• _Directions for this task_
Please copy every line of the records below that holds the word "touches".

• _Data supplied_
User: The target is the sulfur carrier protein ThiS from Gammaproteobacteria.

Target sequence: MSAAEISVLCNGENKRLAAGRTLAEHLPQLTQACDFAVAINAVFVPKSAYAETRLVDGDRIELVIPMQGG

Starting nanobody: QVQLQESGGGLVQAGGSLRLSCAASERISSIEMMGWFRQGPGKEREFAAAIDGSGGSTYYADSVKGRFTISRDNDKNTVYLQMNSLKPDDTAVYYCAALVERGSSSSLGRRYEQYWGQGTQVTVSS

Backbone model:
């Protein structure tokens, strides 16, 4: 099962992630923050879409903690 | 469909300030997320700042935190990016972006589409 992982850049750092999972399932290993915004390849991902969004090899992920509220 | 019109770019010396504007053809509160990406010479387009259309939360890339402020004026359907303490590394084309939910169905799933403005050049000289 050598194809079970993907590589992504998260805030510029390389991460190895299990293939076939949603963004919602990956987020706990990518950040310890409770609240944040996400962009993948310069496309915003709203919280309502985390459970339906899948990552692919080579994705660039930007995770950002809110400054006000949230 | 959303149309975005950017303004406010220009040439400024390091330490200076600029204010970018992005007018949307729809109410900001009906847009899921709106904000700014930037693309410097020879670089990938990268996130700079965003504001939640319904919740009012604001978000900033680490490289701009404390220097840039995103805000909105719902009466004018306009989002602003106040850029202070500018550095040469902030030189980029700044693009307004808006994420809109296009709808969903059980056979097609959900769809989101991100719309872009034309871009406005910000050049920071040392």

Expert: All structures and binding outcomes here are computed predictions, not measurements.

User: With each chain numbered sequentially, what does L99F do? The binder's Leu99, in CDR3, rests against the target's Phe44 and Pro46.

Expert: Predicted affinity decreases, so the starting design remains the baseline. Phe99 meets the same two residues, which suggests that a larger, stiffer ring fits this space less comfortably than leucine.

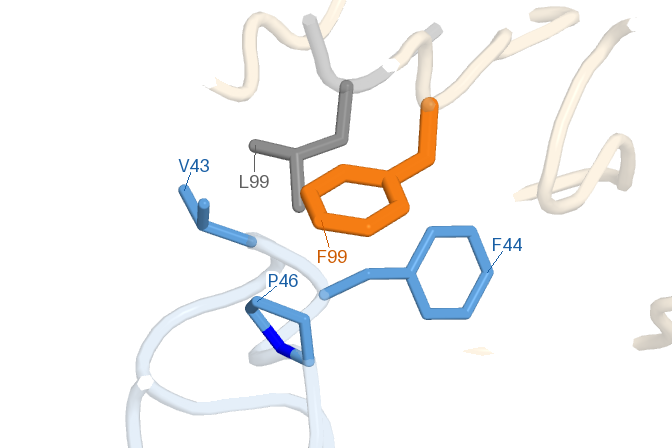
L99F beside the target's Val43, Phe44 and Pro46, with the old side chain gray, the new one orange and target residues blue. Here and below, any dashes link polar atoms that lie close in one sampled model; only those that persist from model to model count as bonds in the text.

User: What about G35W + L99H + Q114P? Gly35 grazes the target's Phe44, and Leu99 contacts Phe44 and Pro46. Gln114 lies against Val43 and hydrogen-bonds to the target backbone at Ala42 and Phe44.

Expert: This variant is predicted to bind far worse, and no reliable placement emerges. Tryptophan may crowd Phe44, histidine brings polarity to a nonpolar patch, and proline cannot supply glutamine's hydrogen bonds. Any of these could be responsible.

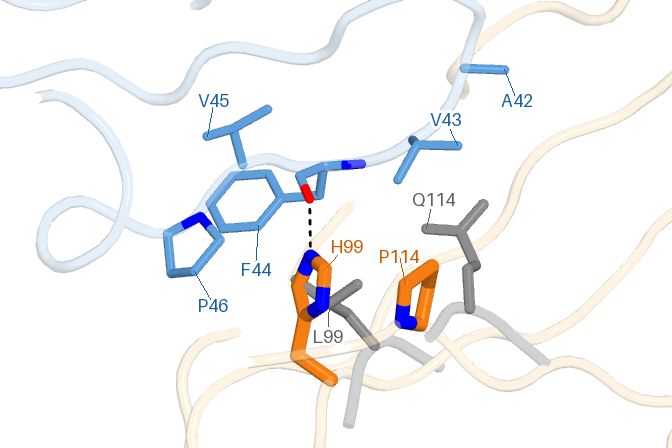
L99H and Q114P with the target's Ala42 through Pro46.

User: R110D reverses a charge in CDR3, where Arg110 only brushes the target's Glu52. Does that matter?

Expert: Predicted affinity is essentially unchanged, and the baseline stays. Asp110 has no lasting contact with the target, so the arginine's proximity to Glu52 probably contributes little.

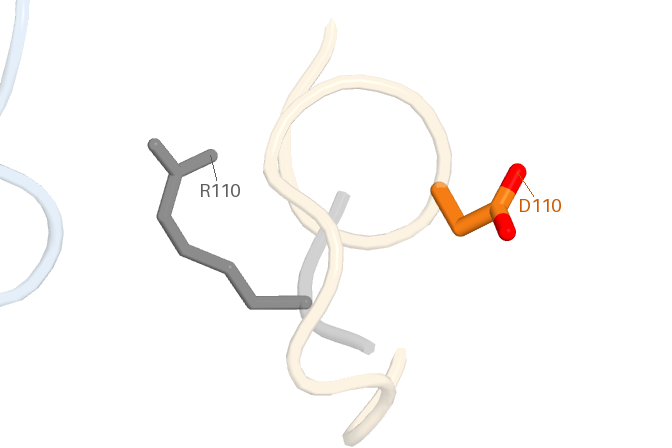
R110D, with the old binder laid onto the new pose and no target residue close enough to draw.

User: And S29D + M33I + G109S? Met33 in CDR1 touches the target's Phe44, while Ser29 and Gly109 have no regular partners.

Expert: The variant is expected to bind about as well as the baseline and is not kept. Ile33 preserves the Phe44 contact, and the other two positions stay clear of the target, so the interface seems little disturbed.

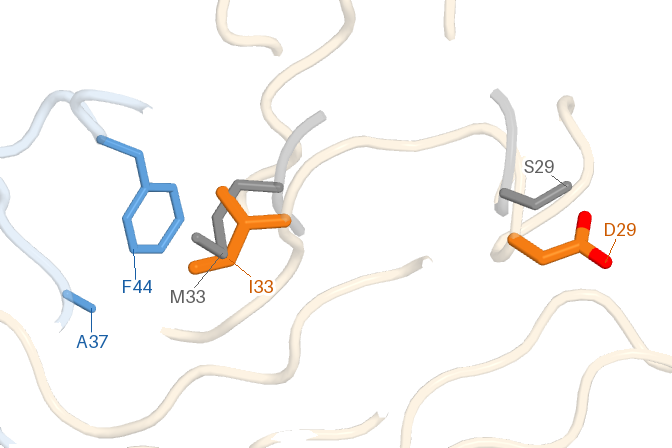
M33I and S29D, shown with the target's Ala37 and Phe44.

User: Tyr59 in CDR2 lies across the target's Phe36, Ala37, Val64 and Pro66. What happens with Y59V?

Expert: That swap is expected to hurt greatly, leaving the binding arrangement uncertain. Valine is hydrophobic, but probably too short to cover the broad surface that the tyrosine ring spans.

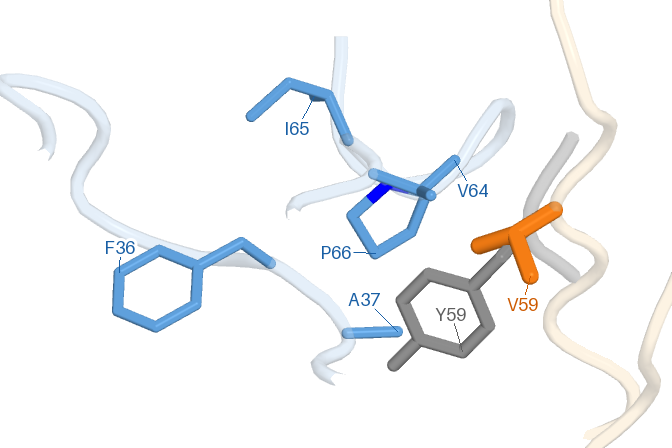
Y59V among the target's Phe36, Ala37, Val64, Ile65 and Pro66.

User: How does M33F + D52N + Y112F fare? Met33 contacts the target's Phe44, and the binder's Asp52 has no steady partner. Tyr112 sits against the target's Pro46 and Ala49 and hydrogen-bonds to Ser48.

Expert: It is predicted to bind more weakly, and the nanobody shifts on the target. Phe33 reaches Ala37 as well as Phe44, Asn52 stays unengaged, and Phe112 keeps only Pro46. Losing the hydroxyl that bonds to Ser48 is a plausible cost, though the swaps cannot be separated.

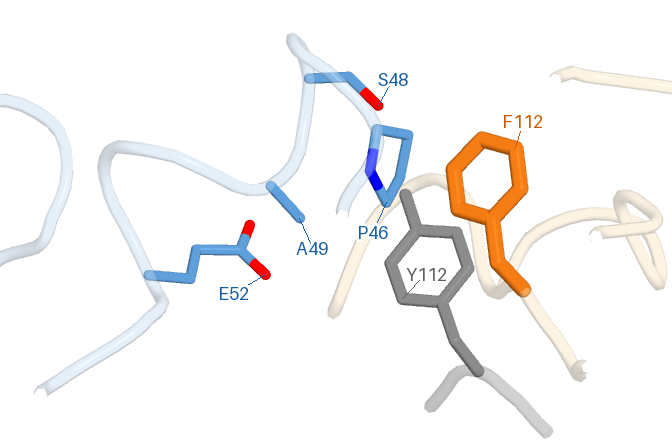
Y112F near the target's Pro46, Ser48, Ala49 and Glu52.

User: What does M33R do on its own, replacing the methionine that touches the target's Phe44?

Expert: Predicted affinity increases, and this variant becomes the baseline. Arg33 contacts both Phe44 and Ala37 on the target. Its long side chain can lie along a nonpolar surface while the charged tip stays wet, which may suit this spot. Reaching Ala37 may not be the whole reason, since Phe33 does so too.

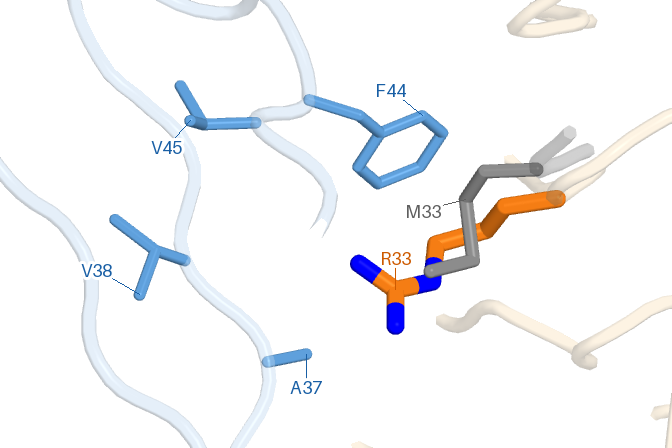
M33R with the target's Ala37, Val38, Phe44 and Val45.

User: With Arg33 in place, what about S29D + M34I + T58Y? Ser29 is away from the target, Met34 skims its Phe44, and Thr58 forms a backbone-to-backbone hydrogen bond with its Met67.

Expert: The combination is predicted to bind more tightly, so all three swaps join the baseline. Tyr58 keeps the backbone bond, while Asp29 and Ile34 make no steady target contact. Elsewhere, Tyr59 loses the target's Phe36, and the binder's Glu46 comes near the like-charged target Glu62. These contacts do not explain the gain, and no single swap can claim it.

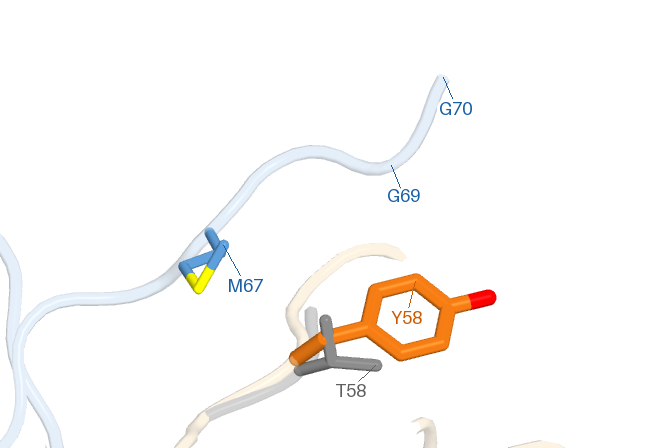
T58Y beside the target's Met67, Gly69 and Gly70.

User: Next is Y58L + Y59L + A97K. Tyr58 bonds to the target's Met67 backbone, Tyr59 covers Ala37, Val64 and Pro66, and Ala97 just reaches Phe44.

• _The completed task_
User: And S29D + M33I + G109S? Met33 in CDR1 touches the target's Phe44, while Ser29 and Gly109 have no regular partners.
User: What does M33R do on its own, replacing the methionine that touches the target's Phe44?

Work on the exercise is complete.